[STUDY MATERIAL]
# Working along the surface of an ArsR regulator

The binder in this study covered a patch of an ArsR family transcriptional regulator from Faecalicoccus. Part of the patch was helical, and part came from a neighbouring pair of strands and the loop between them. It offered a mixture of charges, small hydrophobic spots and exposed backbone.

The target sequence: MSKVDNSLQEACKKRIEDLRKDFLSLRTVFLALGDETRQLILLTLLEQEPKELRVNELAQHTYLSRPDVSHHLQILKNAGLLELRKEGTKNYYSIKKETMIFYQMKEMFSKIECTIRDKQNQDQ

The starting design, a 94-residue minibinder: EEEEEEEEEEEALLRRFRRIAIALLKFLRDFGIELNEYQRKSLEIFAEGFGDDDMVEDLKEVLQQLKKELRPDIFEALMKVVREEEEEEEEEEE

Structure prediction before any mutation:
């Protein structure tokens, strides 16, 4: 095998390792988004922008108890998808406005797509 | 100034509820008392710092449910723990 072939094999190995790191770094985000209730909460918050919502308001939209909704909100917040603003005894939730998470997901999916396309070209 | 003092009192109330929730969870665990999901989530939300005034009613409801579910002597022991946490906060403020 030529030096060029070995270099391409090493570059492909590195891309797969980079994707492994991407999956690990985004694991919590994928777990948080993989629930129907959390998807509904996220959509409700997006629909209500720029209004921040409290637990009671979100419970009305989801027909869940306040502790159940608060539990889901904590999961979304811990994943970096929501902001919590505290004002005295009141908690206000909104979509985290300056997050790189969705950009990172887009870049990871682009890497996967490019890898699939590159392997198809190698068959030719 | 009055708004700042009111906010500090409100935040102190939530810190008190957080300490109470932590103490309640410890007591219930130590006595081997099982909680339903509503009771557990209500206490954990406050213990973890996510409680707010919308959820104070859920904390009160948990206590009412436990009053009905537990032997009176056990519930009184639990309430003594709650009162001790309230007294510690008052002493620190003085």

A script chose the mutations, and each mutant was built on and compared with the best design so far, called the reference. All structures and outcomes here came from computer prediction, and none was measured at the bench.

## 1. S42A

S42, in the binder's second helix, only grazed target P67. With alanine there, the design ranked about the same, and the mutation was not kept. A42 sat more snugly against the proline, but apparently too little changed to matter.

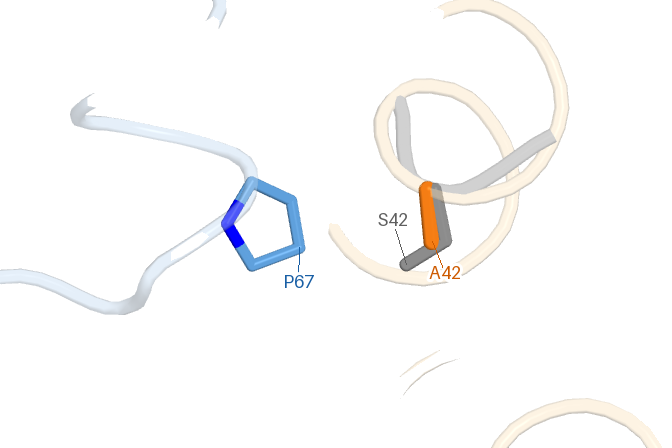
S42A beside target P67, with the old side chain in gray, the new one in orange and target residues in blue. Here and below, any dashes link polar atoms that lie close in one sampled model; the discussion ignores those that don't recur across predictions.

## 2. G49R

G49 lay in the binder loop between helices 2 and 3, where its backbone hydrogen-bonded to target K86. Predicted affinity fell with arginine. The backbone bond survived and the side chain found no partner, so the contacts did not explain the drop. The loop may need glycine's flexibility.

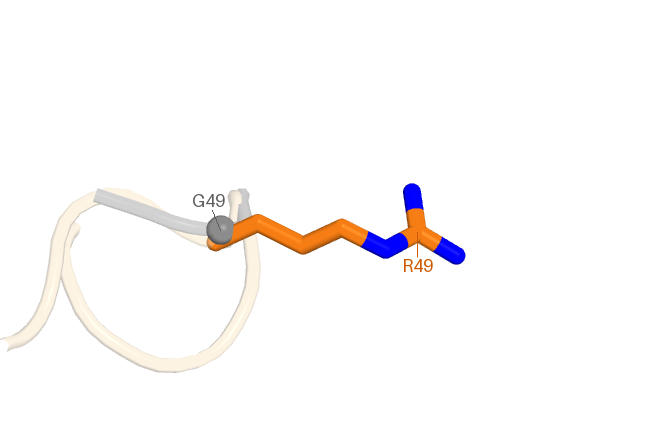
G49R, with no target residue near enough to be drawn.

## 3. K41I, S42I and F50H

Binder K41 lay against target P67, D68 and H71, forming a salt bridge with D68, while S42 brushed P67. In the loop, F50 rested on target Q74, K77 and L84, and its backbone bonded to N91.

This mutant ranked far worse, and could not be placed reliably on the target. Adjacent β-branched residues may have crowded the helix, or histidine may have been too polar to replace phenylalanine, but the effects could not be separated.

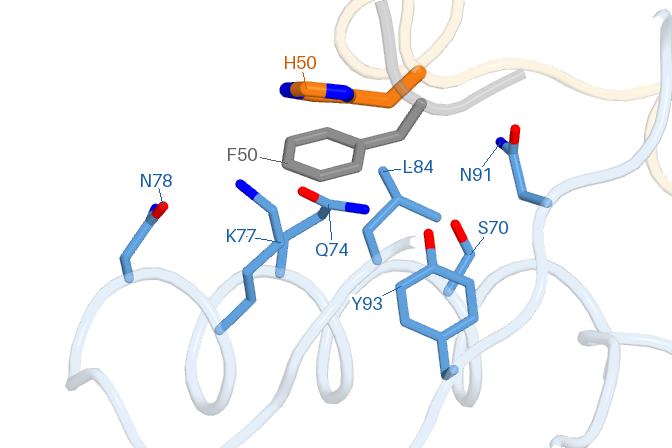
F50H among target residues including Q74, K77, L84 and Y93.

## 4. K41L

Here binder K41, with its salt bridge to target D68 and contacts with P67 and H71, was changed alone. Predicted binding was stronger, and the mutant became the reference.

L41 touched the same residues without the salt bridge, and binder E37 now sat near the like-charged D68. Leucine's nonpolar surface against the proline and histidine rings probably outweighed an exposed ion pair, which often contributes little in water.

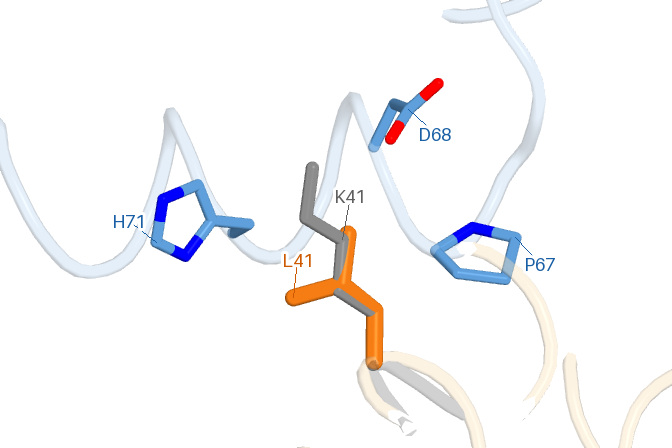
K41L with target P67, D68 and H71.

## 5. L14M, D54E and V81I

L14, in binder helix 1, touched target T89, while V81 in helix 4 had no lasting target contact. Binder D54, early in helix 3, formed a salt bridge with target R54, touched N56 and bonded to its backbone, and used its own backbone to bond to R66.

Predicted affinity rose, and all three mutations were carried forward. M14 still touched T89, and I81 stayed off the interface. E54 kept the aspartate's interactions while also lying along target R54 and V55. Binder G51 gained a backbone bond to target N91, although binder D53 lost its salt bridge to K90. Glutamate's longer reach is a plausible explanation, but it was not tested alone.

[WHAT THE EXERCISE ASKS]
All that should be printed is the run of lines above from the one with "This mutant ranked" through the one with "K41L with target P67, D68 and H71.", both included, exactly as given, with pictures left out.

[EXERCISE ANSWER]
This mutant ranked far worse, and could not be placed reliably on the target. Adjacent β-branched residues may have crowded the helix, or histidine may have been too polar to replace phenylalanine, but the effects could not be separated.

F50H among target residues including Q74, K77, L84 and Y93.

## 4. K41L

Here binder K41, with its salt bridge to target D68 and contacts with P67 and H71, was changed alone. Predicted binding was stronger, and the mutant became the reference.

L41 touched the same residues without the salt bridge, and binder E37 now sat near the like-charged D68. Leucine's nonpolar surface against the proline and histidine rings probably outweighed an exposed ion pair, which often contributes little in water.

K41L with target P67, D68 and H71.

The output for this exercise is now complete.